BCL-2-targeting BH3 mimetics alone have shown promising activity in hematological malignancies, but they have been mostly ineffective for solid tumors [63]. The response to BH3 mimetics requires the alteration of the proapoptotic/antiapoptotic balance of BCL-2 members through concomitant exposure to chemotherapy, hormone therapy, or mTOR inhibitors [64,65,66]. Here, FASNi-promoted upregulation of pro-apoptotic BH3-only proteins was rescued by the FASN end-product palmitate, revealing that starvation of endogenously produced FAs should be added to the list of metabolic stresses capable of eliciting mitochondrial priming and augmented responsiveness to BH3 mimetics [67,68,69,70,71]. Regardless of the interconnected hierarchical model explaining how the BCL-2 family proteins dictate cellular survival versus mitochondrion-dependent cell death [72,73,74,75,76], we now provide solid evidence that intrinsic/primary unresponsiveness of cancer cells to BCL2-targeting BH3 mimetics can be circumvented by promoting a high mitochondrial primed-for-death state with FASNis.

The in vivo efficacy data in a xenograft cancer model validating the actionable synergistic interaction between a clinical grade-like FASNi and the BH3 mimetics ABT-263/navitoclax and venetoclax/ABT-199 strongly support the exploration of their combination in the clinic. Transcriptomic and proteomic data have confirmed that HER2+ breast tumors are the highest FASN-expressors among breast cancer subtypes [77,78,79,80,81]. The HER2-FASN lipogenic axis therefore delineates a subgroup of patients that might benefit from therapeutic regimens containing FASNis and BCL-2 BH3 mimetics.
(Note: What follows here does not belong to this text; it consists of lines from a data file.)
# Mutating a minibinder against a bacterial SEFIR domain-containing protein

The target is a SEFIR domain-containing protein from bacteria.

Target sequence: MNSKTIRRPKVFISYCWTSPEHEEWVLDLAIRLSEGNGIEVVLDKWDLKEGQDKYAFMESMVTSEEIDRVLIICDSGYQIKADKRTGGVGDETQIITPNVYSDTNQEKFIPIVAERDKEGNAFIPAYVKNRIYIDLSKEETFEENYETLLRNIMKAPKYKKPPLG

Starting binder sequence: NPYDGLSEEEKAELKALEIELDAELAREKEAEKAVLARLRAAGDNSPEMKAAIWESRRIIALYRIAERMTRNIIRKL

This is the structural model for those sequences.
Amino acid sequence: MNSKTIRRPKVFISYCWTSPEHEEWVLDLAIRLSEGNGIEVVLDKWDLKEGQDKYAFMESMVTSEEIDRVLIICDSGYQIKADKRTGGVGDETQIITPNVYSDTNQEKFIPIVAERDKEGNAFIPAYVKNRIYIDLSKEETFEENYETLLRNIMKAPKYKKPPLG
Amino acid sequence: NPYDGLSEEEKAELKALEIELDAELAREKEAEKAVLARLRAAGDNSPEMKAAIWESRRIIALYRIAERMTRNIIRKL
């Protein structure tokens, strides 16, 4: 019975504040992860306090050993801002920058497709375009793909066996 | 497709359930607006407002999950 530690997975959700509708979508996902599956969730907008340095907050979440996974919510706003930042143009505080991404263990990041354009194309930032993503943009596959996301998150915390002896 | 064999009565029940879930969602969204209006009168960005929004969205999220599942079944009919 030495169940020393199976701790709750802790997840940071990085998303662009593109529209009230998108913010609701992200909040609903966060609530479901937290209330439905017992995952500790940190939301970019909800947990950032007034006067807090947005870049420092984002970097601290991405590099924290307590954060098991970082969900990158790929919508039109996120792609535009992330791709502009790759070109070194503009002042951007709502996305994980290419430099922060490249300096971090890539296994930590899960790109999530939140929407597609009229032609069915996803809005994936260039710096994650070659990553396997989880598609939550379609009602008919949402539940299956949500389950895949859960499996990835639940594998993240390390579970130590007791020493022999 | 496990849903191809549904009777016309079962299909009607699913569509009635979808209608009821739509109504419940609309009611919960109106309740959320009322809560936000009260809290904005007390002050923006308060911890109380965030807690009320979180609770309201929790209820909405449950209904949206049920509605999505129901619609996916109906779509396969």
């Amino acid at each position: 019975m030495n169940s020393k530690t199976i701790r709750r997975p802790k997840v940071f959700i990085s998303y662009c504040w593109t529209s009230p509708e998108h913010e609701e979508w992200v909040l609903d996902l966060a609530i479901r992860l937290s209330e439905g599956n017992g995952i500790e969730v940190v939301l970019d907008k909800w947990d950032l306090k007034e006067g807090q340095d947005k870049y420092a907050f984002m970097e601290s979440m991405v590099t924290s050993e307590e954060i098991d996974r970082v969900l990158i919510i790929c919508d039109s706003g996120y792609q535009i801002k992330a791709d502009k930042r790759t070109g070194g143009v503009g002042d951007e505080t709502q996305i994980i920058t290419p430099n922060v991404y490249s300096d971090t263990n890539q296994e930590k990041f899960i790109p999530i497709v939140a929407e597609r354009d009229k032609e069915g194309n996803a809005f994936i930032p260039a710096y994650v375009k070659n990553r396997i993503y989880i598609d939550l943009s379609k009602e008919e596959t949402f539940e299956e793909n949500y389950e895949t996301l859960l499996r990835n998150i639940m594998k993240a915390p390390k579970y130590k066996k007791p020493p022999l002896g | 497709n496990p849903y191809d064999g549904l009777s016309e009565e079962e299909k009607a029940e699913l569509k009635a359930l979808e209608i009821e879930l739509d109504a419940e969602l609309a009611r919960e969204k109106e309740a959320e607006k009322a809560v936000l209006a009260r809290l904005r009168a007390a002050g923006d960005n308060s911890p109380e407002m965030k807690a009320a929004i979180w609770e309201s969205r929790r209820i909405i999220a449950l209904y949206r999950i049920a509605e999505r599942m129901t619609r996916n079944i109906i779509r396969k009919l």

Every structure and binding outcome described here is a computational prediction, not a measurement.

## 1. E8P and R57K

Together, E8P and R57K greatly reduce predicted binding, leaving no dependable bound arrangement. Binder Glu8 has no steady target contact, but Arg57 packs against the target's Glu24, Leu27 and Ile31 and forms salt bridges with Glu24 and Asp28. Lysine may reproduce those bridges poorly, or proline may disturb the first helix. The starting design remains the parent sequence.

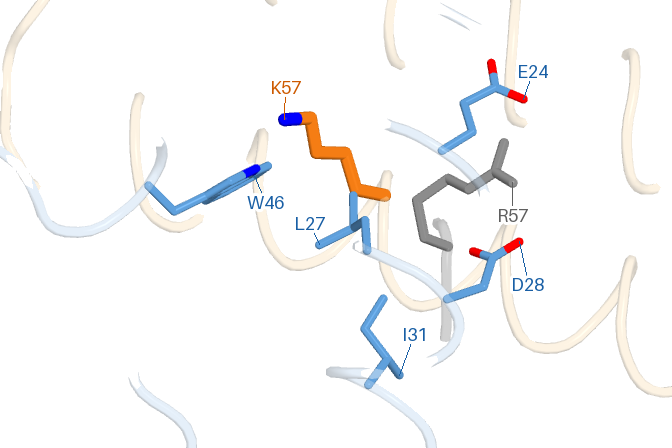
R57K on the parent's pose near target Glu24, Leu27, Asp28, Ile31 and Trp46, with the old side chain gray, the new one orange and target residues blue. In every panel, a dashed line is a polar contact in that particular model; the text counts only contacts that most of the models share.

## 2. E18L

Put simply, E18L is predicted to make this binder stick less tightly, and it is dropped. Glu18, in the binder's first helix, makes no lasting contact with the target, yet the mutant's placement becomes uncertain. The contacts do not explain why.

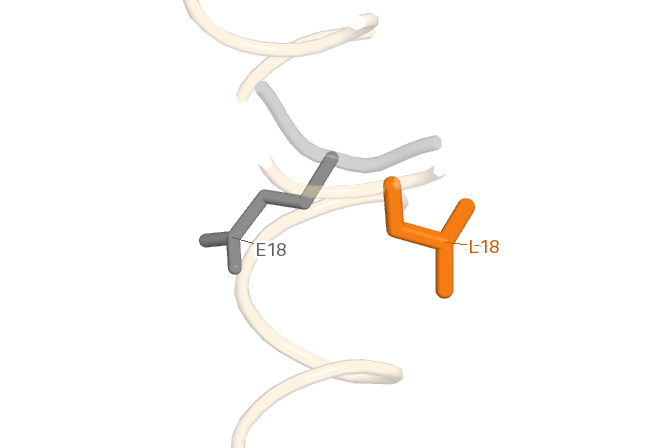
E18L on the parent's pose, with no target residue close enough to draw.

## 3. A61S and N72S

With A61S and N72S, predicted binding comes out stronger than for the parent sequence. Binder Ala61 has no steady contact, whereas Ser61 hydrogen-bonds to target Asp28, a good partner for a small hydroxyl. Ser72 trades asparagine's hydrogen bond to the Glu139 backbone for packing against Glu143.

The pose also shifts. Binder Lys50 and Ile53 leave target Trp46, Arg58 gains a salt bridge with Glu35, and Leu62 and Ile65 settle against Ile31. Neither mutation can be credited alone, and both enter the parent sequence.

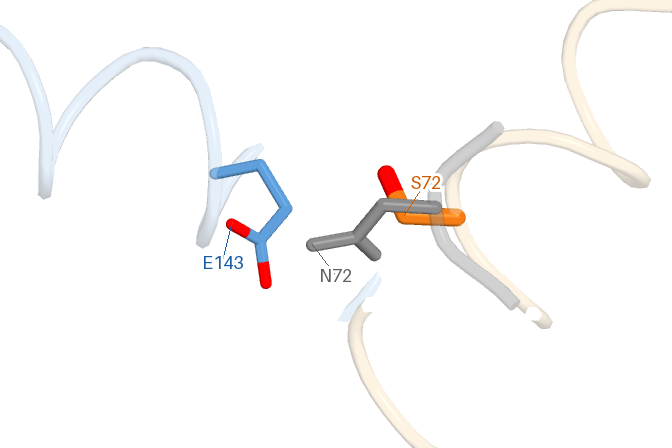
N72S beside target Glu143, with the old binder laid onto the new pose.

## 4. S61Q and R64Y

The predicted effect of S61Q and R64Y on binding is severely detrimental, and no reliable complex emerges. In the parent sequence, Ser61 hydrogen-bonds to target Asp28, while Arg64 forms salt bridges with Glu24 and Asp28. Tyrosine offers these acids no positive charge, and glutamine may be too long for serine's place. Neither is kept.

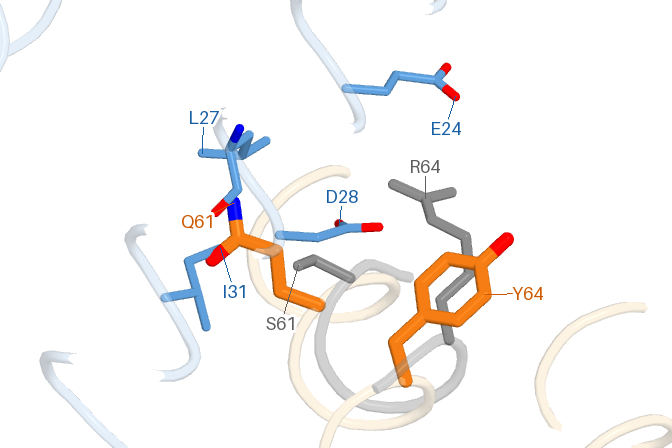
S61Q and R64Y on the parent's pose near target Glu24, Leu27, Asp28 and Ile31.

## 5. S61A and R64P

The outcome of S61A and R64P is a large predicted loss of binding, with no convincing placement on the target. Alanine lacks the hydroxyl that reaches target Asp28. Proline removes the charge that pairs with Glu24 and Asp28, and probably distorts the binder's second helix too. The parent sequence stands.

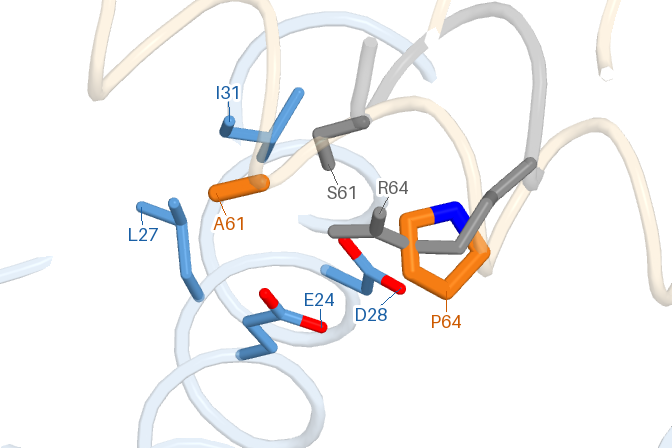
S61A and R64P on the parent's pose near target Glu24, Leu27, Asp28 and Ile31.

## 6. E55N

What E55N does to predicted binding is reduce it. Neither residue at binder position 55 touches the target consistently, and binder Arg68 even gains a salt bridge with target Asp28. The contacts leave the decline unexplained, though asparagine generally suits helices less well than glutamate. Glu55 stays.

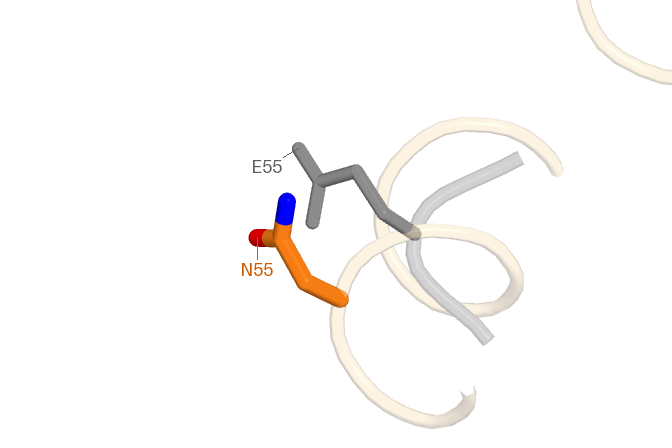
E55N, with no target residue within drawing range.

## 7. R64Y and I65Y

The recent discovery that brain metastases in HER2+ breast cancer patients rely on FASN [82, 83] illuminates the important translational impact of combining blood–brain–barrier penetrable versions of FASNis and BCL-2 BH3 mimetics such as venetoclax, which has already shown a potential efficacy in the treatment of malignancies with central nervous system involvement [84,85,86].

Conclusions

We here add FASN-dependent endogenous lipogenesis to the list of metabolic pathways closely intertwined with apoptotic cell death in cancer cells. We propose that heightened mitochondrial priming is the basis for the apoptotic hypersensitivity of cancer cells starved of FASN-synthesized de novo FAs. Thus, the capacity of FASN activity to regulate mitochondrial priming correlates with, and may be a determinant of the therapeutic index of FASNis. Our findings support a mitochondrial basis to explore the actionable synergistic interaction between FASNis and BH3-mimetics targeting BCL-2 in the clinic setting.